The sampling work in Seil links Scotland’s chill forests to similarly endangered, yet very different, rainforests in Colombia and Palmyra island, the Earth’s most remote atoll. At each of the research sites, the below-ground microbiome – which the organisation calls the “circulatory system of the planet” – is being probed to produce a global map, which was recently published in the journal Nature.
In the richly biodiverse Magdalena River valley in Colombia, they are testing areas of rainforest cleared for cattle ranching, to see whether these fields still have similar fungal microbiomes as areas of untouched primary rainforest, or have flipped into new states.
In areas now abandoned by farmers, Spun is monitoring to see if places that are rich in forest fungi naturally regrow better –and produce a map of the fungi-rich locations that may be best for replanting.
The challenge in the UK is in some ways more extreme than Colombia, says Manley. While much of the Colombian farmland was cleared in recent decades, “in some areas of Scotland you haven’t had forests for maybe 1,000 years,” she says, potentially leaving trees with little fungal life to support them, making them more vulnerable to drought and other stresses.
Across the British Isles, a number of efforts to restore rainforests are now under way. At Bowden Pillars, a 30-hectare “rainforest creation” site in Totnes, the Devon Wildlife Trust (DWT) commissioned soil analysis to help to understand the impact of historical use of the site has had on the land, says Claire Inglis, nature reserve officer at DWT.
Although volunteers have already planted more than 2,500 trees, the project aims first and foremost to design ways that seeds and fungi can spread naturally, as “natural colonisation is always your most resilient option for future woodland,” says Inglis, adding that they were still only beginning to understand how to restore fungal communities.
More hands-on measures have been considered by the DWT and the National Trust, which is restoring rainforest in north Devon. These include soil restoration by “inoculation”, either by adding scoops of soil from intact ecosystems when trees are planted or by transplanting fungal spores.
Felicity Roos, a soil consultant at the National Trust, says: “In the right circumstances, restoring degraded landscapes and soils, inoculants can play an important role in restoration.” Commercial biofertilisers claiming to contain mycorrhizal spores are now a business worth billions, but scientific studies have shown the majority of products contain dead or ineffective spores, with some also containing pathogens, or disease-causing micro-organisms.
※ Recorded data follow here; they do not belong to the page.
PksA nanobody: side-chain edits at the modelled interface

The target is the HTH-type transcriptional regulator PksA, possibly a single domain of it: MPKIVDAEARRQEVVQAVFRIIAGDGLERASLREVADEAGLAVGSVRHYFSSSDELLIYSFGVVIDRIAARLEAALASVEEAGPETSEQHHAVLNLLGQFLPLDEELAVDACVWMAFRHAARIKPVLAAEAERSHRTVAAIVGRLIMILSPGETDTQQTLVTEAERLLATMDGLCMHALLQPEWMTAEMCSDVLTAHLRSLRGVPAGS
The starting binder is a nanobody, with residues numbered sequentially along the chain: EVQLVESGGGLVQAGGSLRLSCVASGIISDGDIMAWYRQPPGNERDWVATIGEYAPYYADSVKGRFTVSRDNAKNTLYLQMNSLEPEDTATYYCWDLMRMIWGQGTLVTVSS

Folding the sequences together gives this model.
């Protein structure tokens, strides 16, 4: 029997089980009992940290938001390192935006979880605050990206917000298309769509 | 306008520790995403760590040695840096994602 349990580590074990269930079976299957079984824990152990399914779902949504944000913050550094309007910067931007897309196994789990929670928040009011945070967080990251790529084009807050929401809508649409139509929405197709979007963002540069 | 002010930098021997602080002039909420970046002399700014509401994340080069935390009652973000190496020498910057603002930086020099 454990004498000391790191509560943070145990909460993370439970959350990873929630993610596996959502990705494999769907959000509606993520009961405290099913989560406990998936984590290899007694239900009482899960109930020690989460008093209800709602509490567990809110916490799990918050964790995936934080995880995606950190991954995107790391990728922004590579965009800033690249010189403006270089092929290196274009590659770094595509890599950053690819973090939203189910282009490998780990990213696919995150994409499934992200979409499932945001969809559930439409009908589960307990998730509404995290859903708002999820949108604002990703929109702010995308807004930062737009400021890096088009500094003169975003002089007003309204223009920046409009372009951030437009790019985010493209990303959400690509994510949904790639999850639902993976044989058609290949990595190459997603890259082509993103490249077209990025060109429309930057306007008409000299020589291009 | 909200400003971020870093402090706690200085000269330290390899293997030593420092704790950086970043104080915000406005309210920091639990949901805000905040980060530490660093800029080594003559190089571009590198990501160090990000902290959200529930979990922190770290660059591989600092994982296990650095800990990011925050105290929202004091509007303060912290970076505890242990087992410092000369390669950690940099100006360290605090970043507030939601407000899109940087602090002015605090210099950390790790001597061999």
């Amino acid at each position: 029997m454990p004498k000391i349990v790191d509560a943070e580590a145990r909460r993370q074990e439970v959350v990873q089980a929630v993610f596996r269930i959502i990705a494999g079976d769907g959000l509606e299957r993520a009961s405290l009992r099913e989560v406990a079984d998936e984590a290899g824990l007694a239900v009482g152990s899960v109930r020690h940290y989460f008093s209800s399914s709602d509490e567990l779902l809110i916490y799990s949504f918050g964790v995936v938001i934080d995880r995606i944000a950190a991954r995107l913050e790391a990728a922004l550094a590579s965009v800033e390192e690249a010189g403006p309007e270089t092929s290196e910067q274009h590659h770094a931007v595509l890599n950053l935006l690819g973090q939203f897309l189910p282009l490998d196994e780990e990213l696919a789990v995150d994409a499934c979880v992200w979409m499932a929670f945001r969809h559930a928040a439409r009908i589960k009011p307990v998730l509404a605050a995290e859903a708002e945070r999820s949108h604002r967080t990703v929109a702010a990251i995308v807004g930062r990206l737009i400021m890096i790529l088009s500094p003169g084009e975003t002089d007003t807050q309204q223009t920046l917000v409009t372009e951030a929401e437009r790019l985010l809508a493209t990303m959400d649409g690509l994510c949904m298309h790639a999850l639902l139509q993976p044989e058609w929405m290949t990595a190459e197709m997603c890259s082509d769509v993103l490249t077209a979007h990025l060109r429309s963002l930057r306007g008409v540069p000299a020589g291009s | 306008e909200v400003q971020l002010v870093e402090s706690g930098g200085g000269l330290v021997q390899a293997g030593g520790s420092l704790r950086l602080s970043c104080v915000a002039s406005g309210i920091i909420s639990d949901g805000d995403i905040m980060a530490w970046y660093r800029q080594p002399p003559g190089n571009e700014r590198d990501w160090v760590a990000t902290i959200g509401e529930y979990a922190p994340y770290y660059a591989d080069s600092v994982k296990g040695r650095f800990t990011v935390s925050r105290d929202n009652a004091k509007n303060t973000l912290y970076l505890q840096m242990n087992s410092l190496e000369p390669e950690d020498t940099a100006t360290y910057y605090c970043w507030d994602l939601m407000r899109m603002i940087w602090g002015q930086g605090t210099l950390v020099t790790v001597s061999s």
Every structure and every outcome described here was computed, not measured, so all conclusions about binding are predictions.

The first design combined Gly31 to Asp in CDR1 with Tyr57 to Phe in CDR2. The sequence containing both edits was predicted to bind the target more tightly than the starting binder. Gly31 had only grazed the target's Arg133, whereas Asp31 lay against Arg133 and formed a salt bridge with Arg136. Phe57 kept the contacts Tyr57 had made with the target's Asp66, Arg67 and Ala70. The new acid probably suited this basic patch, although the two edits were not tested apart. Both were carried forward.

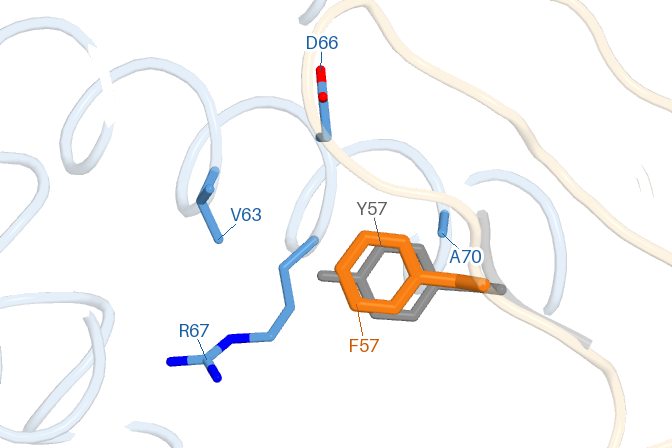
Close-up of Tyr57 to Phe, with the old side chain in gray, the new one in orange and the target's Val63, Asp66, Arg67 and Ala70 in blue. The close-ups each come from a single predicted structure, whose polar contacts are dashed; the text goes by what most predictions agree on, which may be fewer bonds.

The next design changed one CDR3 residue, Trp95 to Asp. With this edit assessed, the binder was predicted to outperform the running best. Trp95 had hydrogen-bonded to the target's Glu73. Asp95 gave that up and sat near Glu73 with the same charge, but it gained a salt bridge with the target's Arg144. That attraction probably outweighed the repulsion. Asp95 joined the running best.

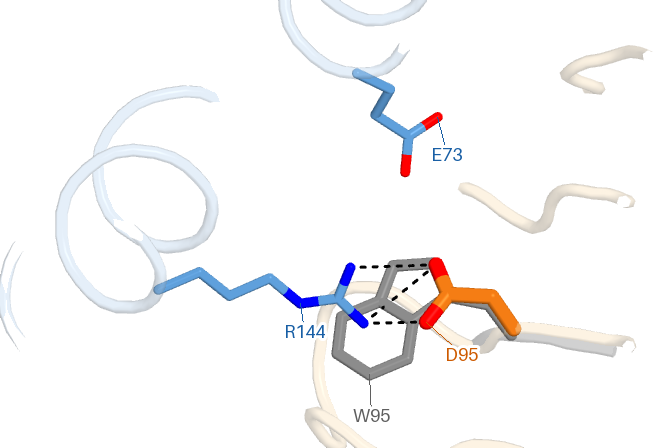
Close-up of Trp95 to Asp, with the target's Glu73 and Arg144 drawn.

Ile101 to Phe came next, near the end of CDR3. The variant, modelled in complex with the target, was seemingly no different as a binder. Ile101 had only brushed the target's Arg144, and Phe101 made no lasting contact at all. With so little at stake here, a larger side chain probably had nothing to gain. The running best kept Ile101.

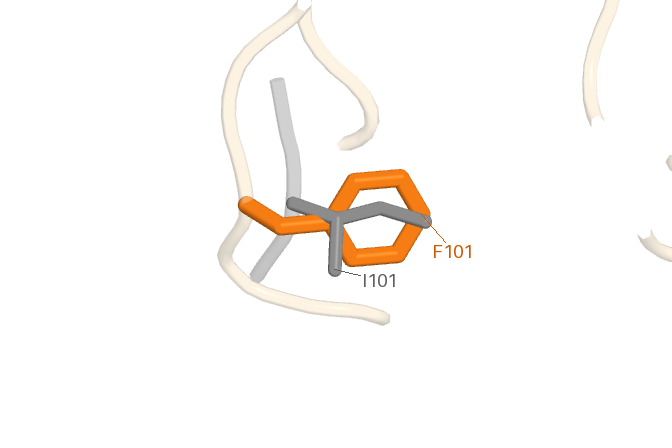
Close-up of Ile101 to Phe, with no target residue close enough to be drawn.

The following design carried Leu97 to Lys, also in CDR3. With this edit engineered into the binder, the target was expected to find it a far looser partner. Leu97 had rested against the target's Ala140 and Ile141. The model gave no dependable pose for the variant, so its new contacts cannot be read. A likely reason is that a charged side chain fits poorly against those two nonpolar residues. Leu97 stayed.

Such restoration projects underscore the importance of preserving remnants such as Ballachuan, and other reserves or fragments of rainforest around the world. These ancient patches act as “refugia”: reservoirs of fungi that can then act as a source to spread across the patchwork of different habitat types – farmland, developed land, semi-natural wild land – that surround it.
Much of the UK’s temperate rainforest is fragmented into these small pieces on land belonging to different farmers and estates. Satori says restoration will require reconnecting these across the whole landscape so as to have bridges that allow not just fungi but animals and insects to travel across the land. “Having these interconnected landscapes is definitely going to be the best way to move forward,” he says. “It’s very much a long-term vision.”